Image source: RootData
Despite this, Hana Bank still acquired a 6.55% stake for about $720 million, Hanwha Investment & Securities increased its stake to 9.84%, and Samsung Securities, Samsung SDS, and Samsung Card collectively invested over $400 million to acquire a 4% stake in Dunamu.
Future Assets acquired over 90% of Korbit's controlling stake for about $100 million, while Korea Investment & Securities and OKX Ventures jointly acquired nearly 40% of Coinone.
These traditional giants view exchanges as strategic springboards for STOs, stablecoins, and custody services.

Analysts say that these acquisition moves are less about seizing the market and more about designing regulations—institutions are preemptively securing favorable arrangements before regulatory decisions are made, and then using these arrangements to influence the final framework's shape.

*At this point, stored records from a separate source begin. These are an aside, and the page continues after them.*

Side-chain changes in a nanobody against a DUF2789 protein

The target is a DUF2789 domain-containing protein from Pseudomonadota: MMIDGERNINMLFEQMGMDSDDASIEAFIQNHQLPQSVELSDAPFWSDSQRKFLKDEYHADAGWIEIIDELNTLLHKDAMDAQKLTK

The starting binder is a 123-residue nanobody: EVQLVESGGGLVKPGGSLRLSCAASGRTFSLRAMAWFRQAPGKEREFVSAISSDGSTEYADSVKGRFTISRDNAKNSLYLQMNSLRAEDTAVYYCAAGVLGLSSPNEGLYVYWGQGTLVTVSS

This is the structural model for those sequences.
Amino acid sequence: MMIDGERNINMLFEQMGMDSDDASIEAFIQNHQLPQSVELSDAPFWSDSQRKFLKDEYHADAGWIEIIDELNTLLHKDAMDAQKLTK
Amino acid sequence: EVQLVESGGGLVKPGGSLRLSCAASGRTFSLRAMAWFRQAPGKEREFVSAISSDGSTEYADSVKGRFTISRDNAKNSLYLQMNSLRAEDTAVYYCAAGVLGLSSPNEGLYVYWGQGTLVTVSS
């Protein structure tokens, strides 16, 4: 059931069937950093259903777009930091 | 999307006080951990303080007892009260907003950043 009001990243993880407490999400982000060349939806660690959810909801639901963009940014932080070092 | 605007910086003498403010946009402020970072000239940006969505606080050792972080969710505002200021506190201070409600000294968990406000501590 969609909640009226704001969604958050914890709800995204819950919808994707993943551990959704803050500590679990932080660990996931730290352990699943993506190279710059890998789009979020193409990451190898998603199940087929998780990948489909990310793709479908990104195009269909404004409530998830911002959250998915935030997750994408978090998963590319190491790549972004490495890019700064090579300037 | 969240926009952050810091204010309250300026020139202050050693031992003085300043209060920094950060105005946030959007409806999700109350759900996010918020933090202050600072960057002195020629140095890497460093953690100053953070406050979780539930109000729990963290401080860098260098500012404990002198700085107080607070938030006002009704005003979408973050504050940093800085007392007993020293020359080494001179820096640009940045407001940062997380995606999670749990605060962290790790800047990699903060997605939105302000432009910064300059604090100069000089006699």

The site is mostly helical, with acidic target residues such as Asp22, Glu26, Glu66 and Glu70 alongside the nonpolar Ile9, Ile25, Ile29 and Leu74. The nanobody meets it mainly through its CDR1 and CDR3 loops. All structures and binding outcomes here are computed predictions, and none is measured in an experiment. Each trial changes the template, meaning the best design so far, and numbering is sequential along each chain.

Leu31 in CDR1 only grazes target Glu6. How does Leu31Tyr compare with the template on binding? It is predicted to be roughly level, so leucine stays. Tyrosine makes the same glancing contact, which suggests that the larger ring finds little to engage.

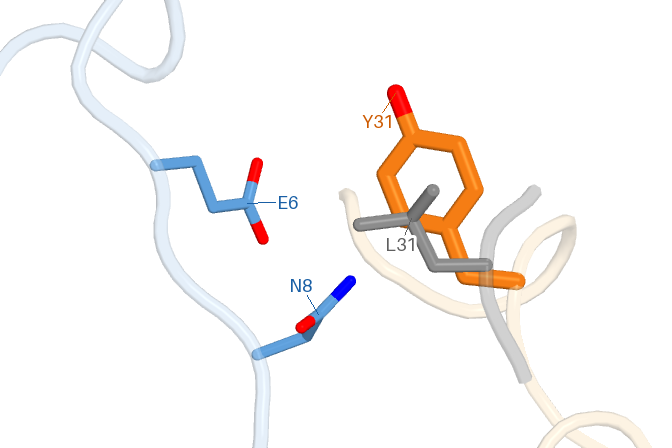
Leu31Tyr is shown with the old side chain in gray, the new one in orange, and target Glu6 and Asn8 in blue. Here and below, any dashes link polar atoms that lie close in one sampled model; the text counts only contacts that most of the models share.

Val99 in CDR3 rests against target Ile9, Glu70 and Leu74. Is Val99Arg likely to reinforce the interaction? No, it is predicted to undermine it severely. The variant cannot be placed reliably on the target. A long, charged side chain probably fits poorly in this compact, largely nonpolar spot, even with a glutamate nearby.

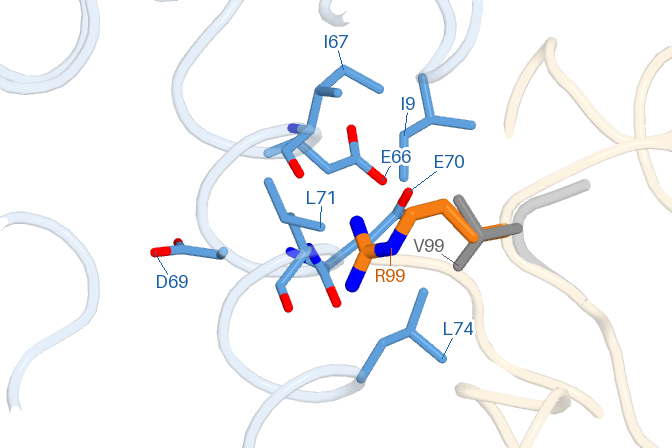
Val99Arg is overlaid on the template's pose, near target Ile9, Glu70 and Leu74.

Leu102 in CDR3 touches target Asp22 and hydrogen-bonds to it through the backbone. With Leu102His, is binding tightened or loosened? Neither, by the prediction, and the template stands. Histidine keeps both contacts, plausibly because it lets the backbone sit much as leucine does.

Currently, there are 150 institutions participating in the Korean crypto market, with 196 partnerships, but no single hub has gained dominant control. Even the strategies of overseas projects entering the market are changing, with Solana collaborating with Shinhan Card and Avalanche partnering with Future Assets, shifting the focus from retail communities to financial institutions.
On the policy front, the Korean government has proposed in its 2026 economic growth strategy to advance the implementation of Bitcoin and other digital asset spot ETFs this year, and the Financial Services Commission is accelerating the second phase of digital asset legislation.
Conclusion
Korea's speculative culture has never disappeared; it has simply diverted some crypto funds due to the current stock market leverage craze, while the Korean crypto market is experiencing a trend of "retail investors retreating and institutions entering."
When the KOSPI truly begins the deleveraging process, where that batch of high-risk preference capital will seek its next outlet is a question worth continuous tracking in the crypto market.